_Brief:_
Repeat verbatim only the lines from the opening of the material below through the one that contains "The starting binder".

#####

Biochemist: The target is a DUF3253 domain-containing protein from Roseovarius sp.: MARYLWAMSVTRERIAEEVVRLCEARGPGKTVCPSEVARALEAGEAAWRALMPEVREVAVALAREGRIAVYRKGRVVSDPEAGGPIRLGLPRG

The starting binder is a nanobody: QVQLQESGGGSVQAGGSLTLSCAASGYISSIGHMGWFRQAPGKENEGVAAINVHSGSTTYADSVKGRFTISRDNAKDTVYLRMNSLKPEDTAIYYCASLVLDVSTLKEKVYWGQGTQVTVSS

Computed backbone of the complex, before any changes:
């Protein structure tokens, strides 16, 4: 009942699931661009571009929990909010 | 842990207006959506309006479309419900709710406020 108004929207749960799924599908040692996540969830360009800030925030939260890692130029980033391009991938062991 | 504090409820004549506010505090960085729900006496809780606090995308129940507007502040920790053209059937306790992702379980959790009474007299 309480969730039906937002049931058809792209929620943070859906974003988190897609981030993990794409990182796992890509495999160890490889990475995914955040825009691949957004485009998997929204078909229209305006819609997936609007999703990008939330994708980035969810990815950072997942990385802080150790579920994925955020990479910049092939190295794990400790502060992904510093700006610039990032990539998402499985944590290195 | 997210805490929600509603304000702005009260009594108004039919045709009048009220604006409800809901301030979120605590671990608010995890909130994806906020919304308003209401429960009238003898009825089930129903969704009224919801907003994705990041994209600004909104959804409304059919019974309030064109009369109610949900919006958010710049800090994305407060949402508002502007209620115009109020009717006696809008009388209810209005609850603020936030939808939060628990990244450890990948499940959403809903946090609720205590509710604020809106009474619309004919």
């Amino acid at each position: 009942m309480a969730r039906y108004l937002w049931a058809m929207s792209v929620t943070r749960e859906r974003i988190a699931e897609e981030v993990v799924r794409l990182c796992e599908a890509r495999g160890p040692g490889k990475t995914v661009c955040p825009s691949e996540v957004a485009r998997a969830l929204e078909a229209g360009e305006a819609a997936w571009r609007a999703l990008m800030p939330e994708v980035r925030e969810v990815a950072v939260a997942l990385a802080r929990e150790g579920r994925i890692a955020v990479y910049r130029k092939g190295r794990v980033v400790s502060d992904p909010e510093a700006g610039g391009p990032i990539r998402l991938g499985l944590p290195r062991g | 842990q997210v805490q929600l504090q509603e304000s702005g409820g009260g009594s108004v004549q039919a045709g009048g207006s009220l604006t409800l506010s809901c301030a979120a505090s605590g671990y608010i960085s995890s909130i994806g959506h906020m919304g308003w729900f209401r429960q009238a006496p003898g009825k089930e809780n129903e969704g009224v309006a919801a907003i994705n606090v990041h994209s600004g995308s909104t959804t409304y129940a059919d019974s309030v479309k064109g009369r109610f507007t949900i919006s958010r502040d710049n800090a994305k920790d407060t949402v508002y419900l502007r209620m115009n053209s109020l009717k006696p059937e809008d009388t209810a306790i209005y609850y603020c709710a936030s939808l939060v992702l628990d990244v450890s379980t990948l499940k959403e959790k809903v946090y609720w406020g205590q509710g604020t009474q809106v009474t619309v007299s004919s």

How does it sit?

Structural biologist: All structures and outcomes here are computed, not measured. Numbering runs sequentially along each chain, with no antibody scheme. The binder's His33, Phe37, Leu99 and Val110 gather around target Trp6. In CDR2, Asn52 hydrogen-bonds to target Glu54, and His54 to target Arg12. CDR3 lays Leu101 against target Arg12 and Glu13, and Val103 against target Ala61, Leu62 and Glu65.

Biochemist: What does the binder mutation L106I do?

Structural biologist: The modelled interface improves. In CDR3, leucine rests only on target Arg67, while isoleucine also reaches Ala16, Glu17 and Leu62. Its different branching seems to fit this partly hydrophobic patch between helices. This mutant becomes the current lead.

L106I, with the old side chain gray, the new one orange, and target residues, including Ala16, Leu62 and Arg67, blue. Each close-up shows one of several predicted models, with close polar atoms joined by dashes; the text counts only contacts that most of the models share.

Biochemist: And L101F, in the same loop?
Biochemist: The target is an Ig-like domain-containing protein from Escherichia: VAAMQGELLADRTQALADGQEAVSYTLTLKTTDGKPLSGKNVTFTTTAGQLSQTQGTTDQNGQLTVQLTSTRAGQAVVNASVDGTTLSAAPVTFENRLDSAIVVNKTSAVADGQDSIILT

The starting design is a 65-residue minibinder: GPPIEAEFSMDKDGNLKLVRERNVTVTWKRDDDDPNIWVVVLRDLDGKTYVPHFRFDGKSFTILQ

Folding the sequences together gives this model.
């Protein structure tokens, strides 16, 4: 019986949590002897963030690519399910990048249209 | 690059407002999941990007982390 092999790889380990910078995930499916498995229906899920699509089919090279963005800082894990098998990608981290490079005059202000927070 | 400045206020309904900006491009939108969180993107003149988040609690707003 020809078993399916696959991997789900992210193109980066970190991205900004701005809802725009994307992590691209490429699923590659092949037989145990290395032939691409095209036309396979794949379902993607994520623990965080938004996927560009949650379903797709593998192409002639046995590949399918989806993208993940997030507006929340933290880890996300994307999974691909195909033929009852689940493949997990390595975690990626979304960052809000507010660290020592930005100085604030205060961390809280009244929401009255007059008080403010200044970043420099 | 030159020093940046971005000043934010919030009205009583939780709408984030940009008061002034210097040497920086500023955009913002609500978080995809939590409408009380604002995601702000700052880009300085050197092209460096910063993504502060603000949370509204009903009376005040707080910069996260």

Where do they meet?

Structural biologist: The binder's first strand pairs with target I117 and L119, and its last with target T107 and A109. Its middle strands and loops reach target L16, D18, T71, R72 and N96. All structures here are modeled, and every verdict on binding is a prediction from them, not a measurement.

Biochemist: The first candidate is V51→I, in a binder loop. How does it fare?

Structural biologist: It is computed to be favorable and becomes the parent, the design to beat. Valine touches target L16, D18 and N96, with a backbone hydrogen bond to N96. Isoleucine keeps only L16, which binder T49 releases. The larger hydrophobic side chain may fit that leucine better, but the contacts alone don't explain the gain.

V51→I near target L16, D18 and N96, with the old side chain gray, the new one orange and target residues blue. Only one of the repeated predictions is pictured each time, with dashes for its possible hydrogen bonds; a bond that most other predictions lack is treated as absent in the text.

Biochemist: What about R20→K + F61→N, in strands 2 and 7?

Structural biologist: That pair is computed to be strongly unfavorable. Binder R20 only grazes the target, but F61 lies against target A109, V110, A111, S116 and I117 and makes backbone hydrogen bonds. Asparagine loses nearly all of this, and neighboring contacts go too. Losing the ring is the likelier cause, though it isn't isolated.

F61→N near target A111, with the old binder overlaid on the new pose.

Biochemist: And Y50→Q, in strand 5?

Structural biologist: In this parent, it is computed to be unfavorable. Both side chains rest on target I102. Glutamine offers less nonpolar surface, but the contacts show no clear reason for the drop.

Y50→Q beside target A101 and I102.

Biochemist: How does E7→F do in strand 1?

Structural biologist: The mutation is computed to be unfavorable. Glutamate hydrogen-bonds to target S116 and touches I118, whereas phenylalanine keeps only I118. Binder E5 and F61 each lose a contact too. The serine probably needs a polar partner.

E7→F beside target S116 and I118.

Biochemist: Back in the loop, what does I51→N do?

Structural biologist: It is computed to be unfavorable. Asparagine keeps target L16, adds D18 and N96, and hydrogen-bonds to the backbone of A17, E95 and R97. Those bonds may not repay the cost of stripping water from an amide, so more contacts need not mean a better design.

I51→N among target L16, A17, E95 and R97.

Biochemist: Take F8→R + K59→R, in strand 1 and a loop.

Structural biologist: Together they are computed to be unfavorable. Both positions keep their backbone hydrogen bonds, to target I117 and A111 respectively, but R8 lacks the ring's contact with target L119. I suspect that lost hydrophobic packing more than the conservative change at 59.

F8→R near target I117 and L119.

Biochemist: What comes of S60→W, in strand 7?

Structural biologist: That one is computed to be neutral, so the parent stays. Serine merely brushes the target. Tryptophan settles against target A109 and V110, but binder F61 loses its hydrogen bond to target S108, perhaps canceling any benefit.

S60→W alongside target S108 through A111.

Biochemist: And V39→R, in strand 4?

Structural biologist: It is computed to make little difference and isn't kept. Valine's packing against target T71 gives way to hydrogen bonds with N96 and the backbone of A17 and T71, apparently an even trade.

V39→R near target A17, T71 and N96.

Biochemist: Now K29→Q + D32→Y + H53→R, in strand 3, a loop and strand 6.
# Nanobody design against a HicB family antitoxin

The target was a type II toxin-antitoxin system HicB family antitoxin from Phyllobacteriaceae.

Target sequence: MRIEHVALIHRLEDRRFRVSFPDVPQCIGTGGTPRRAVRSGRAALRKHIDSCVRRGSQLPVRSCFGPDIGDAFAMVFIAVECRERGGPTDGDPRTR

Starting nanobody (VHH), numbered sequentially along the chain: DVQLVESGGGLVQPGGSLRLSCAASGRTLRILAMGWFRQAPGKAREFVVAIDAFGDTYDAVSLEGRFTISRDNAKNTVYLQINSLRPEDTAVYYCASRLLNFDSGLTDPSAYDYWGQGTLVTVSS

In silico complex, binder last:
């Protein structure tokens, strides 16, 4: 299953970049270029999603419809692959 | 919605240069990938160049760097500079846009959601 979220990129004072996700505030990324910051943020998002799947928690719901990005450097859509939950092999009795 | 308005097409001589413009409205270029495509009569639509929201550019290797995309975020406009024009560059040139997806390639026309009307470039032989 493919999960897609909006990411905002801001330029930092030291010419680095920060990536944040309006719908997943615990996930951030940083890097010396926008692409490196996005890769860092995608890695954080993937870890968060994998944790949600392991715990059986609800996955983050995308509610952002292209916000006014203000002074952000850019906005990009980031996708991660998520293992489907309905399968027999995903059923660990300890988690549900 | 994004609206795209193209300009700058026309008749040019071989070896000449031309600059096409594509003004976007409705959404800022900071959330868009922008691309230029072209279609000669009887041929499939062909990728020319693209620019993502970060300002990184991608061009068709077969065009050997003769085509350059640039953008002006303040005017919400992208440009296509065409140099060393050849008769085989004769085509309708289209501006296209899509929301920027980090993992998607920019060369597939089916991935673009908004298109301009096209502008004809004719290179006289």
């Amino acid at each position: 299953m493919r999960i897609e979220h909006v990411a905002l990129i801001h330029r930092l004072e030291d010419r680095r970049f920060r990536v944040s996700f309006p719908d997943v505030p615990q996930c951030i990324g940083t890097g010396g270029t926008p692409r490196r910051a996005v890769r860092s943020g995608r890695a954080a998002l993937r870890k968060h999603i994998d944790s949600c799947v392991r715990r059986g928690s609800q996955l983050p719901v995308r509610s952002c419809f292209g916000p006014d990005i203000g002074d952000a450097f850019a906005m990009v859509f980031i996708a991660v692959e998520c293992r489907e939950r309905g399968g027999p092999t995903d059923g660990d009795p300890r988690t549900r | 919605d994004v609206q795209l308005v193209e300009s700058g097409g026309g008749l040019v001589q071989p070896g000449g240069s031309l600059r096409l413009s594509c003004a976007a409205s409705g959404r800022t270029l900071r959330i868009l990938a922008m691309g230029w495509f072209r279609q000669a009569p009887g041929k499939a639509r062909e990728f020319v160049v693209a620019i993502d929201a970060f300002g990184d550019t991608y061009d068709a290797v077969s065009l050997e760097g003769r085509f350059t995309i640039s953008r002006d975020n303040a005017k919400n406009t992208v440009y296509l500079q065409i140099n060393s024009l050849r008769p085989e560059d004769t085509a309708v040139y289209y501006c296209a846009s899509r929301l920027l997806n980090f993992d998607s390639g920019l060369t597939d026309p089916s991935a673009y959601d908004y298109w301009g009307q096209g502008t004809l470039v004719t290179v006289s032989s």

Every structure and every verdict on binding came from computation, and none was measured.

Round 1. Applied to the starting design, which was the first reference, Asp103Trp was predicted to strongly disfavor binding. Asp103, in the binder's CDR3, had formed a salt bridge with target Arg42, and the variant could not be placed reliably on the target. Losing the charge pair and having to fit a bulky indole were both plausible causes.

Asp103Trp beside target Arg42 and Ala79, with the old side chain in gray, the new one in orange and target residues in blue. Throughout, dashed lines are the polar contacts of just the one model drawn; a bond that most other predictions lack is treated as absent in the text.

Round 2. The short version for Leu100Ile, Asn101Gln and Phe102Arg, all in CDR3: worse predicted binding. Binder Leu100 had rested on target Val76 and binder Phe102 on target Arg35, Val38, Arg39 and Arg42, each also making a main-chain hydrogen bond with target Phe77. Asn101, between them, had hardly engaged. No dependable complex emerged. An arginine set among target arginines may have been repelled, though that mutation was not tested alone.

#####

_Result of the task:_
Biochemist: The target is a DUF3253 domain-containing protein from Roseovarius sp.: MARYLWAMSVTRERIAEEVVRLCEARGPGKTVCPSEVARALEAGEAAWRALMPEVREVAVALAREGRIAVYRKGRVVSDPEAGGPIRLGLPRG

The starting binder is a nanobody: QVQLQESGGGSVQAGGSLTLSCAASGYISSIGHMGWFRQAPGKENEGVAAINVHSGSTTYADSVKGRFTISRDNAKDTVYLRMNSLKPEDTAIYYCASLVLDVSTLKEKVYWGQGTQVTVSS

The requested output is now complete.